Через минуту они въезжали в темный двор, освещенный лишь горящими окнами четырехподъездного панельного дома с неровно нарисованным на торце номером 69.

– Значит, в этом доме ты и живешь? – оглядываясь по сторонам, произнес Никита.

– Да. Как ты догадываешься, это мой любимый номер.

– Догадываюсь, – улыбнулся Никита. – Сколько мы должны водителю?

– Оставь, я уже заплатила, – сообщила Лана и направилась к угловому подъезду, в то время как «копейка» уже выезжала со двора.

– Лана, давай договоримся, – нахмурившись, сказал Никита, – когда ты со мною, за все плачу я.

– Нет, я так не могу. Ты вовсе не обязан этого делать, – совершенно искренне возразила она и, мягко взяв его за руку, потянула вглубь обшарпанного неосвещенного подъезда.

– А я не могу по-другому! – раздосадованно сообщил Никита.

– Ну ладно, посмотрим… Осторожно, здесь ступеньки.
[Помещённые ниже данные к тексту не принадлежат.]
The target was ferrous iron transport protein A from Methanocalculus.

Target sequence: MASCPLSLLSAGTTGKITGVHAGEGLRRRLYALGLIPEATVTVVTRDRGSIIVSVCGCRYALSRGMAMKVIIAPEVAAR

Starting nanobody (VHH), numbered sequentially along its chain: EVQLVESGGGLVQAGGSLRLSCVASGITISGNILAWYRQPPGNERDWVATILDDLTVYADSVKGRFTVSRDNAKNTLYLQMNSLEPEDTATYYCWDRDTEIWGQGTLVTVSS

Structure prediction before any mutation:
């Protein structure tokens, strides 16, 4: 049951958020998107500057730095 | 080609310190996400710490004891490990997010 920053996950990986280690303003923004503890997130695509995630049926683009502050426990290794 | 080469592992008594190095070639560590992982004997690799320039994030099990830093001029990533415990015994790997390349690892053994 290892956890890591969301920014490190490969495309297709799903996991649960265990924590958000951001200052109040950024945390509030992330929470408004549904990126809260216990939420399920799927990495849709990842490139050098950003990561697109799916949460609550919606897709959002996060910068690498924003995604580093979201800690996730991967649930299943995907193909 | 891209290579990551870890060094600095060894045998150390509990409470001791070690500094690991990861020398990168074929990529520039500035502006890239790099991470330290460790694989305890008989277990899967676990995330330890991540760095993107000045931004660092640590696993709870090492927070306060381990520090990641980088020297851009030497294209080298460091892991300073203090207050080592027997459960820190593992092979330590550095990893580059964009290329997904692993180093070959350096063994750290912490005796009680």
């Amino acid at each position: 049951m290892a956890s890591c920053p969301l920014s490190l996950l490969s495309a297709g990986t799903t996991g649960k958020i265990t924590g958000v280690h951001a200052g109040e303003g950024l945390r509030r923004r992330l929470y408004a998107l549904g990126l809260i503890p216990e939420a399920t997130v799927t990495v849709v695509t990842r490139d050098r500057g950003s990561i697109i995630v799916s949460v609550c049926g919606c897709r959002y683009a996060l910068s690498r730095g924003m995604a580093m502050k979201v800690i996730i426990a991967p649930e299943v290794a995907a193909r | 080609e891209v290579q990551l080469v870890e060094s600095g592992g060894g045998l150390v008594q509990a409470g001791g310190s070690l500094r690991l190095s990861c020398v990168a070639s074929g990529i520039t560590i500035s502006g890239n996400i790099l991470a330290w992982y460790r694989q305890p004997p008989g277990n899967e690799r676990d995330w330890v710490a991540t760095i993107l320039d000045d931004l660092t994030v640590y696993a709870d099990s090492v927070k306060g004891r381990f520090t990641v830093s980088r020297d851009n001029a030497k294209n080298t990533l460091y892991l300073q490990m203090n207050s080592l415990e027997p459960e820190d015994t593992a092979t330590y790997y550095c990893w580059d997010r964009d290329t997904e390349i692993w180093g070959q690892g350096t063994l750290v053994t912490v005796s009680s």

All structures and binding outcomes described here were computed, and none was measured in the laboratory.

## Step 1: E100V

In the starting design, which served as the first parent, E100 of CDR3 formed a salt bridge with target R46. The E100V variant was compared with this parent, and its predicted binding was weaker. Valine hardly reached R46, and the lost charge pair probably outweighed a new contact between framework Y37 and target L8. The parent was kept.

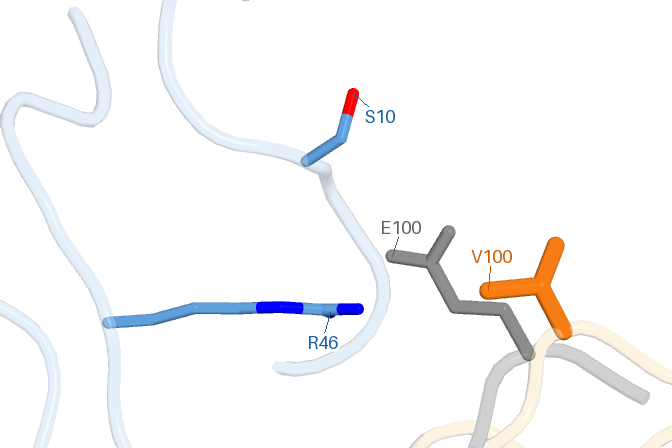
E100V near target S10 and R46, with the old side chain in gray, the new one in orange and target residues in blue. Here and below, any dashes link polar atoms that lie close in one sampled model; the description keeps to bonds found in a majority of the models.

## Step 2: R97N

Когда они вошли в полутемную и тесную парадную, Никите ударил в нос запах давно не вывозимых отходов из мусоросборника и кошачьей мочи. Облупившиеся стены подъезда были густо покрыты подростковым творчеством.

– Нам на четвертый этаж, – на ощупь нажала Лана сожженную кнопку лифта.

«Хорошо хоть лифт работает», – подумал Никита, с опаской озираясь по углам исписанного и в том, и в другом смысле подъезда. Однако когда двери лифта распахнулись, он ужаснулся, обнаружив внутри совершенно сожженные стены, освещенные тусклой лампочкой, забранной железным щитом с дырочками.

– Осторожнее, – предупредила его Лана, показав вниз.

На полу лифта, оставив пассажирам лишь узкую полоску по краям, блестела черно-бордовая лужа.

– Что это? – спросил Никита.

– Не знаю. Кажется, кровь, – с полным спокойствием предположила Лана.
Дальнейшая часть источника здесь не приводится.